━━ RECORDS TO PROCESS
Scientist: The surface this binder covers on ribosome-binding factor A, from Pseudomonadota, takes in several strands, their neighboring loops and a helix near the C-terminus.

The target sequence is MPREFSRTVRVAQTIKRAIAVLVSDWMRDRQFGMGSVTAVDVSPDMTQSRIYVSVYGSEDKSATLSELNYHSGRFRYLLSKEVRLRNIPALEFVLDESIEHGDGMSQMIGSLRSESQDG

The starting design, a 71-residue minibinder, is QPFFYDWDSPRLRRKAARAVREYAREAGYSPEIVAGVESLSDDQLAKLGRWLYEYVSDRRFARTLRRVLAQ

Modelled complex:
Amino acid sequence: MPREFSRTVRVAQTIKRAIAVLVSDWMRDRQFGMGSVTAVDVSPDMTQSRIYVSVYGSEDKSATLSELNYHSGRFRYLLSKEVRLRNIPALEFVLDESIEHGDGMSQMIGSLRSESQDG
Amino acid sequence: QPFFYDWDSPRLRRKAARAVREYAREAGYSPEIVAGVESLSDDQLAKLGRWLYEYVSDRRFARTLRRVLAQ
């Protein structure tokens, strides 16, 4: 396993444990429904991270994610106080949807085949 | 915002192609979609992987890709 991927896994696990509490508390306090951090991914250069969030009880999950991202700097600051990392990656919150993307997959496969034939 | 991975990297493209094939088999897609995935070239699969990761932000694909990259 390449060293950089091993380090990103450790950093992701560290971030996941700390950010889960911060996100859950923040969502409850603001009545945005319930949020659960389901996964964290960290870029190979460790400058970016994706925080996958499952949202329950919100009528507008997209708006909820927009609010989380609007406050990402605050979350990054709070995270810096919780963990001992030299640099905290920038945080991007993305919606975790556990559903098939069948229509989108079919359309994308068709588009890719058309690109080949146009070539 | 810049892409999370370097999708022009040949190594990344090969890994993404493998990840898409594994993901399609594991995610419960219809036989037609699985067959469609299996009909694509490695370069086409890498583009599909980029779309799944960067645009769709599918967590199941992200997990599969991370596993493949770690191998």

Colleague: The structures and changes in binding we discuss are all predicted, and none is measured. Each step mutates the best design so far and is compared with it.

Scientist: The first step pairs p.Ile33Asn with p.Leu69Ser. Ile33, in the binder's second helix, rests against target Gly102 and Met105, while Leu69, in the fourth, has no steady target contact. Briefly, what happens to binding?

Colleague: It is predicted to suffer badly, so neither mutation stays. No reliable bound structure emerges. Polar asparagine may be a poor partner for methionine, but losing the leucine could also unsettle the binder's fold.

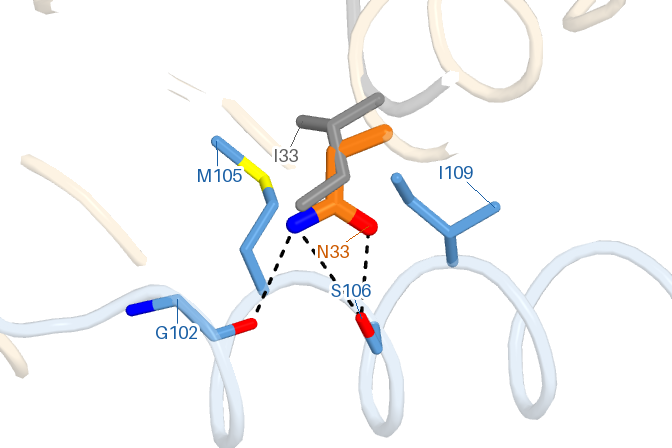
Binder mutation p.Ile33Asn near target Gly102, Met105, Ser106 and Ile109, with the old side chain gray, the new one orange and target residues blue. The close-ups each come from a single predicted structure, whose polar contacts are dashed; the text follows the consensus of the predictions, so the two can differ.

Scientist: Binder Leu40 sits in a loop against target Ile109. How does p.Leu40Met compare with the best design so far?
━━━━
_WHAT IS NEEDED_. Write out only those lines of the entries that lie between the line containing "Binder mutation p.Ile33Asn" and the last line, inclusive, reproducing them exactly.

_RESULT OF THIS TASK_.
Binder mutation p.Ile33Asn near target Gly102, Met105, Ser106 and Ile109, with the old side chain gray, the new one orange and target residues blue. The close-ups each come from a single predicted structure, whose polar contacts are dashed; the text follows the consensus of the predictions, so the two can differ.

Scientist: Binder Leu40 sits in a loop against target Ile109. How does p.Leu40Met compare with the best design so far?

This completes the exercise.